数天后的某个清晨,正在同周公谈论最后一只蝴蝶的神雒,被粗暴地从床榻里扯了出来。
朦胧的睡眼悉开半条缝儿,神雒见到了此时此刻他最不愿意见到的人,不由脑袋一大:“你别是有什么大病吧?大早上的不睡觉你跑我房间里来?还有你是怎么进来的?”
一片死寂,没有人回答他。
刚刚苏醒的神雒觉察到空气中的变化,悉开眼帘抬头看去。
南宫问天依在门口,他的身影在房间的尺寸对比下显得有些渺小,头上的鸷羽应该刚好能擦过大门的横梁——如果他能站直的话。
和南宫问天相比,神雒缓缓站起的身形精干苗条,甚至可以说孱弱,一头乌黑的长发绕着他的肩膀泻下,这是最寻常的神武之人的发色。
神雒终于有时间端详起南宫问天来。
未到而立之年的他年轻得像刚刚束发的小伙子,但他的双眸尽是薄暮的烟蓝,眼神中透露出超越远超他年龄的智慧。

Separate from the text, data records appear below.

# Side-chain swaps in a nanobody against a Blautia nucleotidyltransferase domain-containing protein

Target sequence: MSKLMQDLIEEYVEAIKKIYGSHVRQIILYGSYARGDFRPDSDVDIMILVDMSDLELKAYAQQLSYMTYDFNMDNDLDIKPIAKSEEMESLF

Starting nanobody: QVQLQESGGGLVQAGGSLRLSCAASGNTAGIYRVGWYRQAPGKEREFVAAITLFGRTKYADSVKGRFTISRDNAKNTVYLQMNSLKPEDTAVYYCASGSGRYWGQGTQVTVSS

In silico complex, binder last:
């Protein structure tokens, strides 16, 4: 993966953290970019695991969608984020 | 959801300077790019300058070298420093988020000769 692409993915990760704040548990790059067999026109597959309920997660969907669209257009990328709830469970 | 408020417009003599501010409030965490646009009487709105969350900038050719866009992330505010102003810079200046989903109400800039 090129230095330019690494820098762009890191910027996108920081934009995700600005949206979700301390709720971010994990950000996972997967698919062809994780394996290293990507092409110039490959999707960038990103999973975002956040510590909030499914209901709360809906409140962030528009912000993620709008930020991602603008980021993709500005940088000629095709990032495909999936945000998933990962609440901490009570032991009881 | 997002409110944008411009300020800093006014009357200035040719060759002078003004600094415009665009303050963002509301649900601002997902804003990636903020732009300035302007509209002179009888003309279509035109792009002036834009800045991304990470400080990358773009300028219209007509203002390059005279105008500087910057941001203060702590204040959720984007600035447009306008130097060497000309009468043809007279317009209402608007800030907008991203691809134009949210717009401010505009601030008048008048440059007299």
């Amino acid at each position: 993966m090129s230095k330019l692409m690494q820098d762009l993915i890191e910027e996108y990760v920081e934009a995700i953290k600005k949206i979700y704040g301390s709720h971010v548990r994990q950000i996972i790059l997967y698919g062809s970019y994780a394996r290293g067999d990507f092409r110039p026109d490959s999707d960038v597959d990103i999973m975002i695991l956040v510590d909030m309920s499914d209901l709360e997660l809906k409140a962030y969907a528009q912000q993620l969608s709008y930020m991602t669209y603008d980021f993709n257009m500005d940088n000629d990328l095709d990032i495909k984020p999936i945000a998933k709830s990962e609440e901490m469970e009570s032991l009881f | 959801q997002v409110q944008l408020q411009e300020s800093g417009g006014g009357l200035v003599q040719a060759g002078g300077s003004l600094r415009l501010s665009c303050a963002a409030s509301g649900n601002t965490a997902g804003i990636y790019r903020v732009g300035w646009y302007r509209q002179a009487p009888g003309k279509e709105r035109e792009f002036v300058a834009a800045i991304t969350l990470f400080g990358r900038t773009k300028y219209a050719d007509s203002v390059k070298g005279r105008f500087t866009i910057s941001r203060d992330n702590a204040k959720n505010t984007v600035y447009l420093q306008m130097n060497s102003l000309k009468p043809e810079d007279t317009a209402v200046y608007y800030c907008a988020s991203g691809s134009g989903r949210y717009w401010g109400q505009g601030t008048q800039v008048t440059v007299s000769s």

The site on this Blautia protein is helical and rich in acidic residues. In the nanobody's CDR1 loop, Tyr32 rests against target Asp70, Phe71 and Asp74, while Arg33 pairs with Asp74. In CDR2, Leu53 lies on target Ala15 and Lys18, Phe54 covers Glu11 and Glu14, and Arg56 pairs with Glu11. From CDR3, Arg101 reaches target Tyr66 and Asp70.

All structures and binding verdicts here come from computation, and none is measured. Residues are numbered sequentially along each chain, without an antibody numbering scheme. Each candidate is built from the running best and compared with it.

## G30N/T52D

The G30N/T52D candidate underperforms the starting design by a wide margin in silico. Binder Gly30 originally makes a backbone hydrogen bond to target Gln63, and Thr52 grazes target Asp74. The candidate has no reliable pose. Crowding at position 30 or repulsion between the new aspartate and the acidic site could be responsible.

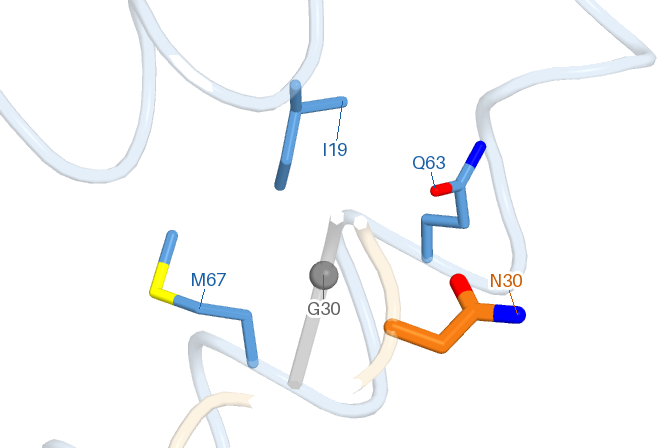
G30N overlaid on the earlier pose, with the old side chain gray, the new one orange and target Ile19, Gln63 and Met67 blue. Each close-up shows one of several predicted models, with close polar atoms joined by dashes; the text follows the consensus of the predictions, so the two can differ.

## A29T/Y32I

他穿着沉重的铠甲,鲜艳的天蓝与静谧的褐木色房间格格不入,一根细绳系在腰带间,上面挂着一把金色的钥匙。
“他们快到了。”南宫问天没有理会神雒的质问,只是自顾自地说。
神雒下意识地回应道:“有多少?”
“九支大军。将近一万名士兵。”
点点头,神雒伸出舌头舔了舔一夜未饮水,显得有些干裂的嘴唇。“比我料想的多。”
南宫问天耸了耸肩,“他们迟早都会来。”
“一万人,大概二十艘的舰队,我没想到他们回来得这么快。”起身穿衣,神雒走到油灯未熄的桌前,指着地图上的一个点,斟酌许久后开口道,“这里是神武帝国的边境,也是南夏国的边境,即使我们同时出港,一只如此庞大的舰队要这么快追上我们,多少有些痴人说梦。”
南宫问天对神雒摇了摇头:“这才是理应发生的。天启城中有太多不老实的蛇鼠,南夏的舰队没有在我们刚刚出港的时候拦截,已经算是给武灼老爷子足够的面子了。”

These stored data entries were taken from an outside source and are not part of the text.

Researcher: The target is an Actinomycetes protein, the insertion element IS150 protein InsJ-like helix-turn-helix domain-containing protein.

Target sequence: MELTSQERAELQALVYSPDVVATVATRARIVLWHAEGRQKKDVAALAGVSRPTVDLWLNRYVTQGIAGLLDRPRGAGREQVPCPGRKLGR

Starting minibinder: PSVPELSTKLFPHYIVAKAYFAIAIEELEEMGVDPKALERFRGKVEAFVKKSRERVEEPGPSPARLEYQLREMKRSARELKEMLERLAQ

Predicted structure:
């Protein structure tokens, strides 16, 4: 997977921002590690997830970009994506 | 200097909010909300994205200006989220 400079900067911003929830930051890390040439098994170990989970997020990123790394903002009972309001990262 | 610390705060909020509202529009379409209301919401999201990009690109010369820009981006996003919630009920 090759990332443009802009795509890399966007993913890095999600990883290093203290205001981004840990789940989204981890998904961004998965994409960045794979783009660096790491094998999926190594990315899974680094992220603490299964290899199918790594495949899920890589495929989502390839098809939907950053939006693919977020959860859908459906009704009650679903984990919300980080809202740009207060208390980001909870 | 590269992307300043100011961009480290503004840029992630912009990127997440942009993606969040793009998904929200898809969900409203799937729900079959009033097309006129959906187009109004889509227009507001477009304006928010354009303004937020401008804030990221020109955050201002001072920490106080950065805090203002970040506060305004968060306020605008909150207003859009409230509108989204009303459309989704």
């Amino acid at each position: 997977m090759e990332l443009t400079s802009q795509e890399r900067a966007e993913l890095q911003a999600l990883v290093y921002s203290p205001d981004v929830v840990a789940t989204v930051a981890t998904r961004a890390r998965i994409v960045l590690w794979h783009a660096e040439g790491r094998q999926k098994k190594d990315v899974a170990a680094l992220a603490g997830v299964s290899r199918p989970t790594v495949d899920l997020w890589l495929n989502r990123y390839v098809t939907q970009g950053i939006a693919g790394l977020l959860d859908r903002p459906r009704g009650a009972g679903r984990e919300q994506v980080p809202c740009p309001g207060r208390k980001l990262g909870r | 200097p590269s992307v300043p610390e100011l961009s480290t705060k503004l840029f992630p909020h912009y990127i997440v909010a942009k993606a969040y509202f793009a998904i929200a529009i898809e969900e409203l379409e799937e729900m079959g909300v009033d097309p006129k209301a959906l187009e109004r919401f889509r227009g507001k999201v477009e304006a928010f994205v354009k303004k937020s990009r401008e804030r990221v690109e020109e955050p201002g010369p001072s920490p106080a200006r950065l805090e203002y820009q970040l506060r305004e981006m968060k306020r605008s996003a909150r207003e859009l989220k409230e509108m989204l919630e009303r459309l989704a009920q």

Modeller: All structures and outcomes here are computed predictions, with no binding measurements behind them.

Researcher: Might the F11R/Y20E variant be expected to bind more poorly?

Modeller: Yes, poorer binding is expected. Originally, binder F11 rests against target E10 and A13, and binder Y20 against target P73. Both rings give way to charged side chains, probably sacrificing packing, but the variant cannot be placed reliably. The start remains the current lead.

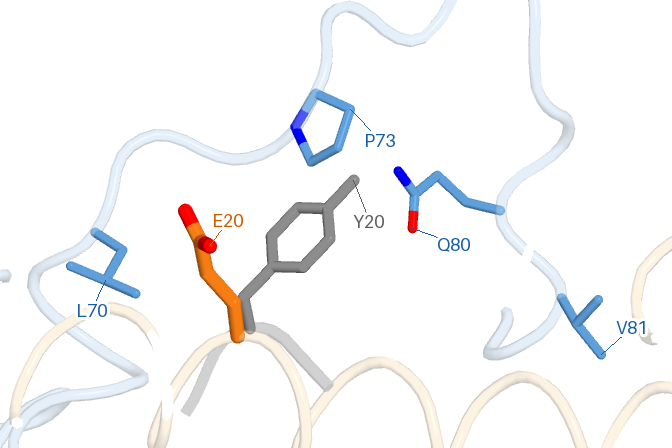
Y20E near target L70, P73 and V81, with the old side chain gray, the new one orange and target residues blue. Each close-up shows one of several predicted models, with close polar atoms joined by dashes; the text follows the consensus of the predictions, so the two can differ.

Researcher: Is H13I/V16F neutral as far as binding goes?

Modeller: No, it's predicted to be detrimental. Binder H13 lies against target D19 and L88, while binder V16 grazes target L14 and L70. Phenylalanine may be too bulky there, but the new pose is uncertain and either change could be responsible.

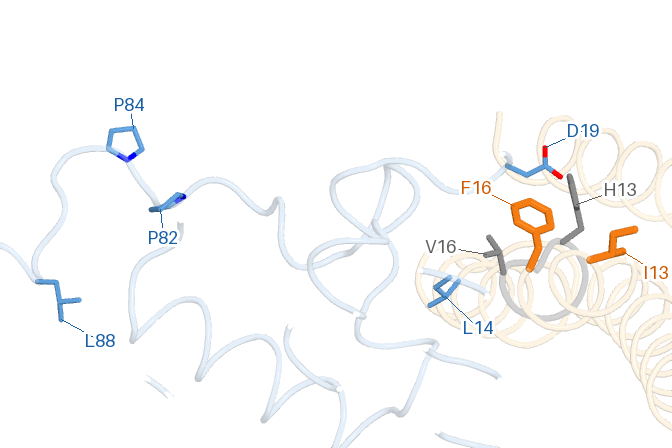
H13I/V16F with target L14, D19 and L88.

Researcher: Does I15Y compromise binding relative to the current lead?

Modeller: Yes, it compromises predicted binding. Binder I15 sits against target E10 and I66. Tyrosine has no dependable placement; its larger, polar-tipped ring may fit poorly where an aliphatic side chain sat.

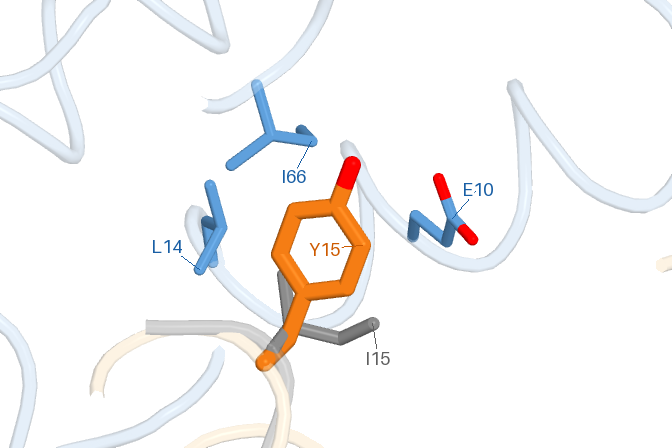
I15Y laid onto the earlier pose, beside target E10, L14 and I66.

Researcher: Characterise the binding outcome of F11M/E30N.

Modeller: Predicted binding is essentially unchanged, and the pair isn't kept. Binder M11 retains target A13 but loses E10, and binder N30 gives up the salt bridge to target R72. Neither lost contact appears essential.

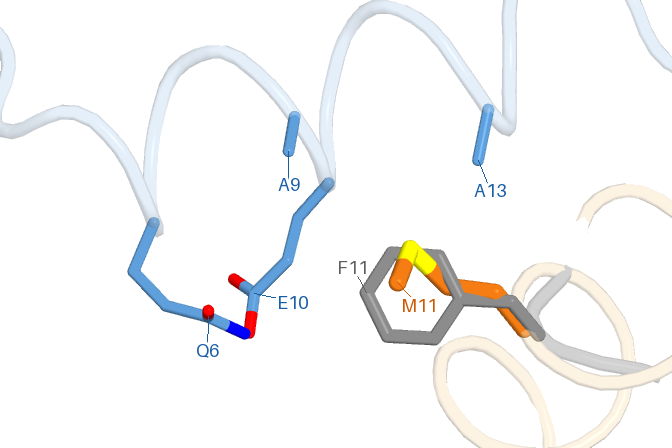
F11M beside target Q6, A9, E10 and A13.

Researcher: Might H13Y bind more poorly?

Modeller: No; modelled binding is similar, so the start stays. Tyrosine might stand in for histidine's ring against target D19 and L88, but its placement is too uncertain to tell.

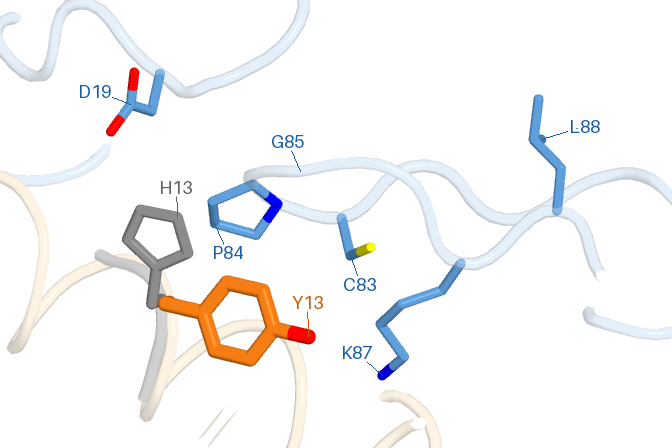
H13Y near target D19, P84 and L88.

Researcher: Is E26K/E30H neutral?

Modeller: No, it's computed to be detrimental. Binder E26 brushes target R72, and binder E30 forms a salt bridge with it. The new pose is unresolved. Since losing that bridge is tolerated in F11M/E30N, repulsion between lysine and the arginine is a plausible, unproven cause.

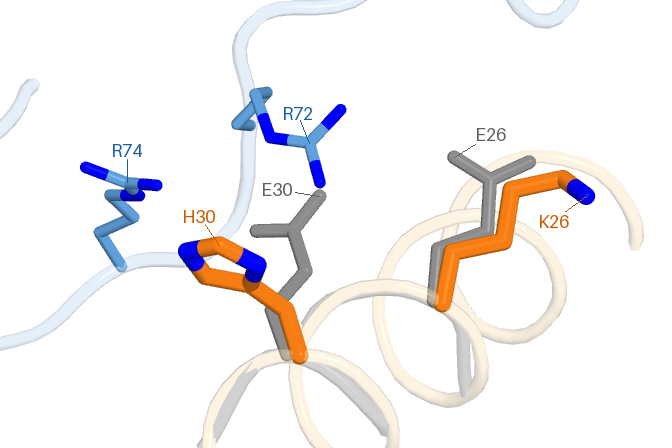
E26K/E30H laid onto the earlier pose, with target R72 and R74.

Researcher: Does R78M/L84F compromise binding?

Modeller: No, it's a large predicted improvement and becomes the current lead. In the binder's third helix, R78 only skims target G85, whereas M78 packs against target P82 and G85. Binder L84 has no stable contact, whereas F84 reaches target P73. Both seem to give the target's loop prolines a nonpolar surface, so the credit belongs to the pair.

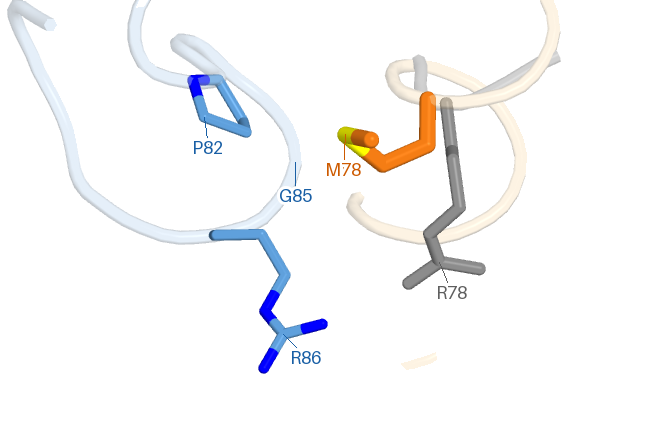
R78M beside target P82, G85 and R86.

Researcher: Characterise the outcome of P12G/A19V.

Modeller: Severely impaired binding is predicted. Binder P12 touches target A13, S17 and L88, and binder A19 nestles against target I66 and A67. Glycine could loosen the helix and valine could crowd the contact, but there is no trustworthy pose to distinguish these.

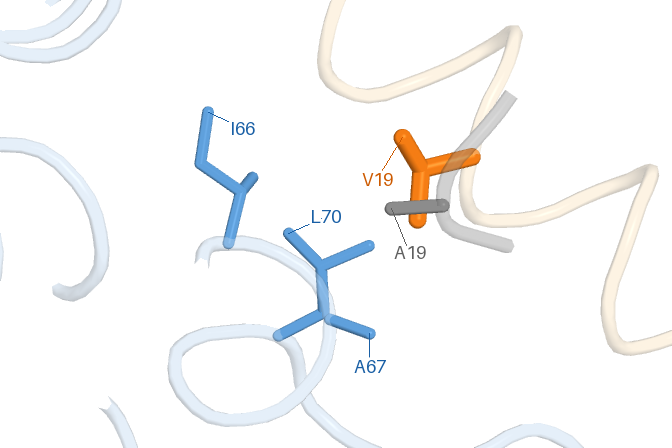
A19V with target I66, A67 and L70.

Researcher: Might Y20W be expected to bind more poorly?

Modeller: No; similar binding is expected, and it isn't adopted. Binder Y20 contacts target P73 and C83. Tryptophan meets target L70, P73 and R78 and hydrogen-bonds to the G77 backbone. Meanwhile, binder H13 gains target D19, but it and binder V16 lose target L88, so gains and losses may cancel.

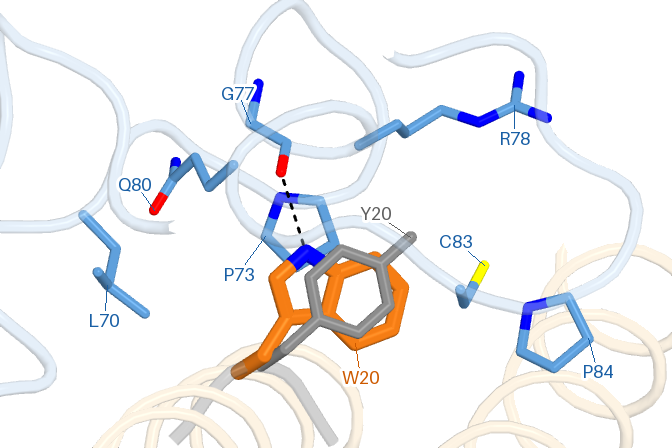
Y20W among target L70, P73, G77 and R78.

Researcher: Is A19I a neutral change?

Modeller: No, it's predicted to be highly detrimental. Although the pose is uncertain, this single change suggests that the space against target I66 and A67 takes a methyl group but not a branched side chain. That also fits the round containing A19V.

他平静语调中的一丝责难味道在神雒微微卷起的舌头中间消散。毕竟,南宫问天说的没错。
他们不正是为了对抗这些蛇鼠才远航玉岛国的吗?
“从太阳王陨落的那一刻开始,我们进入了所谓人治的时代,至此之后,神武帝国和南夏国便开始了长达数百年的血战,时至今日仍然未有改变。”
神雒一边在南宫问天的协助下将铠甲披上身,一边收起地图,从古代历史的沉思中站了起来,“神武选择了神祇,南夏选择了地脉。然而神祇已经远去,地脉开始平息,神武帝国和南夏国的血战却愈演愈烈。三百年来,战火已经席卷人子所踏足的每一片土地。”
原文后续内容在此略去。